Your goal: Filter the data for lines with the word "bonds" and copy those lines.

[Recorded data]
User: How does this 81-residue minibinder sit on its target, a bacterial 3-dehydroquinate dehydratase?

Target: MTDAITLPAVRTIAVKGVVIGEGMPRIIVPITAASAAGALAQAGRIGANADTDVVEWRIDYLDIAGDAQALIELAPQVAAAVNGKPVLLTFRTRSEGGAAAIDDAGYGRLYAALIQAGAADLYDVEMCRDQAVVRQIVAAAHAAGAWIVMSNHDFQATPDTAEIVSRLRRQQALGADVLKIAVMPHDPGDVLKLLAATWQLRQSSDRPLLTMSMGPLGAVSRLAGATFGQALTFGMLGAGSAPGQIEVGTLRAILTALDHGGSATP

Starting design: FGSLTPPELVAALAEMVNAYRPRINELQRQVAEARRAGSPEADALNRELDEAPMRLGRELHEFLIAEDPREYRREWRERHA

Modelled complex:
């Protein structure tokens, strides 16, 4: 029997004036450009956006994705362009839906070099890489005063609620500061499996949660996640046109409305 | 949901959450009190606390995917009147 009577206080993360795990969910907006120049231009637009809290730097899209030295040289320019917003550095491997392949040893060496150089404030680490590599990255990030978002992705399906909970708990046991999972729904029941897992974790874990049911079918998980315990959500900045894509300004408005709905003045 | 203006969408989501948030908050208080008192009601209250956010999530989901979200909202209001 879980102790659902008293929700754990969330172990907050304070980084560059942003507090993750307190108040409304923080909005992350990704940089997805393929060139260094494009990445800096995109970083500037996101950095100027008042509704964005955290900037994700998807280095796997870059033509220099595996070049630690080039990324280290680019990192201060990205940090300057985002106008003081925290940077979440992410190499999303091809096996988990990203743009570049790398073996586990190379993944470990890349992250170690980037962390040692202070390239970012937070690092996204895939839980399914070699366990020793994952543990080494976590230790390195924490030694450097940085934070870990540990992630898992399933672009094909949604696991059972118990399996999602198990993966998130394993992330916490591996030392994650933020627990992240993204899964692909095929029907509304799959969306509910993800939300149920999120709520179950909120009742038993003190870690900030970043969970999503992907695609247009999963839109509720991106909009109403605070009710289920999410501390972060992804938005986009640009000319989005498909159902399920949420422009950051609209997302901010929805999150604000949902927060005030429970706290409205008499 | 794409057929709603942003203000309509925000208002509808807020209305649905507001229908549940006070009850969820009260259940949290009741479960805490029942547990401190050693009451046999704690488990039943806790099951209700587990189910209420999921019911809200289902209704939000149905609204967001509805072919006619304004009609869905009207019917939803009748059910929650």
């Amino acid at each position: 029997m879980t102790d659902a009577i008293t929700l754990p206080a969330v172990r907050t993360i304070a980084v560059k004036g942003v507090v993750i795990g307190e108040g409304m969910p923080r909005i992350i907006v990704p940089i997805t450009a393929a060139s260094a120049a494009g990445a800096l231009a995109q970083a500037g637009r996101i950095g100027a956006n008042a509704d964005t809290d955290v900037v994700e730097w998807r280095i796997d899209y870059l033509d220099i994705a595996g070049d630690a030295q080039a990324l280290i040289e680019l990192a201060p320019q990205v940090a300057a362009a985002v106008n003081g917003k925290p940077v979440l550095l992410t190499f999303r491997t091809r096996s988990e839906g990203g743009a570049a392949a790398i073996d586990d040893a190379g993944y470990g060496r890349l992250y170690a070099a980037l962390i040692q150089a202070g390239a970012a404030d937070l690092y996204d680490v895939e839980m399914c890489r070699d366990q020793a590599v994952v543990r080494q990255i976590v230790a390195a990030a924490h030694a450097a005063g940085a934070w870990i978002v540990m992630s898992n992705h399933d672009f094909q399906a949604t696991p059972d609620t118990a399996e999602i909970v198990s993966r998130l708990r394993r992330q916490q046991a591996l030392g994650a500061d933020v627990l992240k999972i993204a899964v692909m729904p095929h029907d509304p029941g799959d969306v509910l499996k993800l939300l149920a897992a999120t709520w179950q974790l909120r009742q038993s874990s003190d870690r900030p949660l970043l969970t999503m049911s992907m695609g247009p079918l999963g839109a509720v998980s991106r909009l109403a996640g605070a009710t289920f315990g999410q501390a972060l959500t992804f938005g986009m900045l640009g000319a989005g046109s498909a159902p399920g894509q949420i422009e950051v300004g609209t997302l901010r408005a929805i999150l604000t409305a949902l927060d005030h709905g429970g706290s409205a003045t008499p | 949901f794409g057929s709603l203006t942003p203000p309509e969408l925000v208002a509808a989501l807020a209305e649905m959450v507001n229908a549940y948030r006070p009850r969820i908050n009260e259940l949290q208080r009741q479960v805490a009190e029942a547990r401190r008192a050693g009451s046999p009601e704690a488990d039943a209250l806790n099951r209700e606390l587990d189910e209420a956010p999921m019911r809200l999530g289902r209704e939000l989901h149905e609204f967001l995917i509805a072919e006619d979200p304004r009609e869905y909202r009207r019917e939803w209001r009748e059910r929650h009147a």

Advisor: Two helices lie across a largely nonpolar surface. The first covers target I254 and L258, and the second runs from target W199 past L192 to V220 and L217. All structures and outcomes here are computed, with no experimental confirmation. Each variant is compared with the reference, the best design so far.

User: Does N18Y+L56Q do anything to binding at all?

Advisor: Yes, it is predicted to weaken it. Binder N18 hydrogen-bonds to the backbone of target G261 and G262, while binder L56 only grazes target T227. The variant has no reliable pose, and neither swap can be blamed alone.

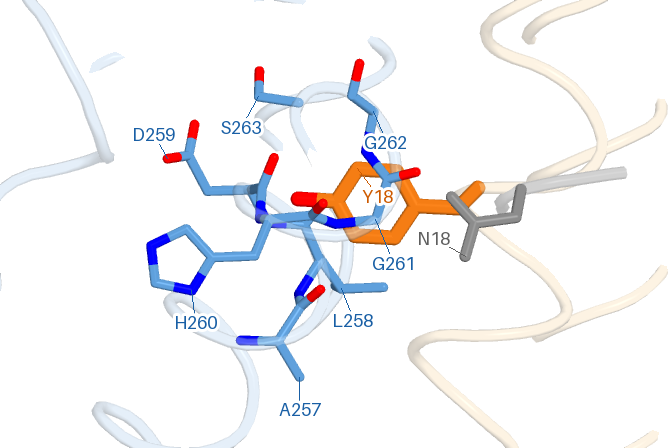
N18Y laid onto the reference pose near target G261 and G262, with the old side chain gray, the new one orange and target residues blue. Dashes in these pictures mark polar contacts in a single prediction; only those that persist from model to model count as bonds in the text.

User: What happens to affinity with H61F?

Answer area:
Advisor: Yes, it is predicted to weaken it. Binder N18 hydrogen-bonds to the backbone of target G261 and G262, while binder L56 only grazes target T227. The variant has no reliable pose, and neither swap can be blamed alone.
N18Y laid onto the reference pose near target G261 and G262, with the old side chain gray, the new one orange and target residues blue. Dashes in these pictures mark polar contacts in a single prediction; only those that persist from model to model count as bonds in the text.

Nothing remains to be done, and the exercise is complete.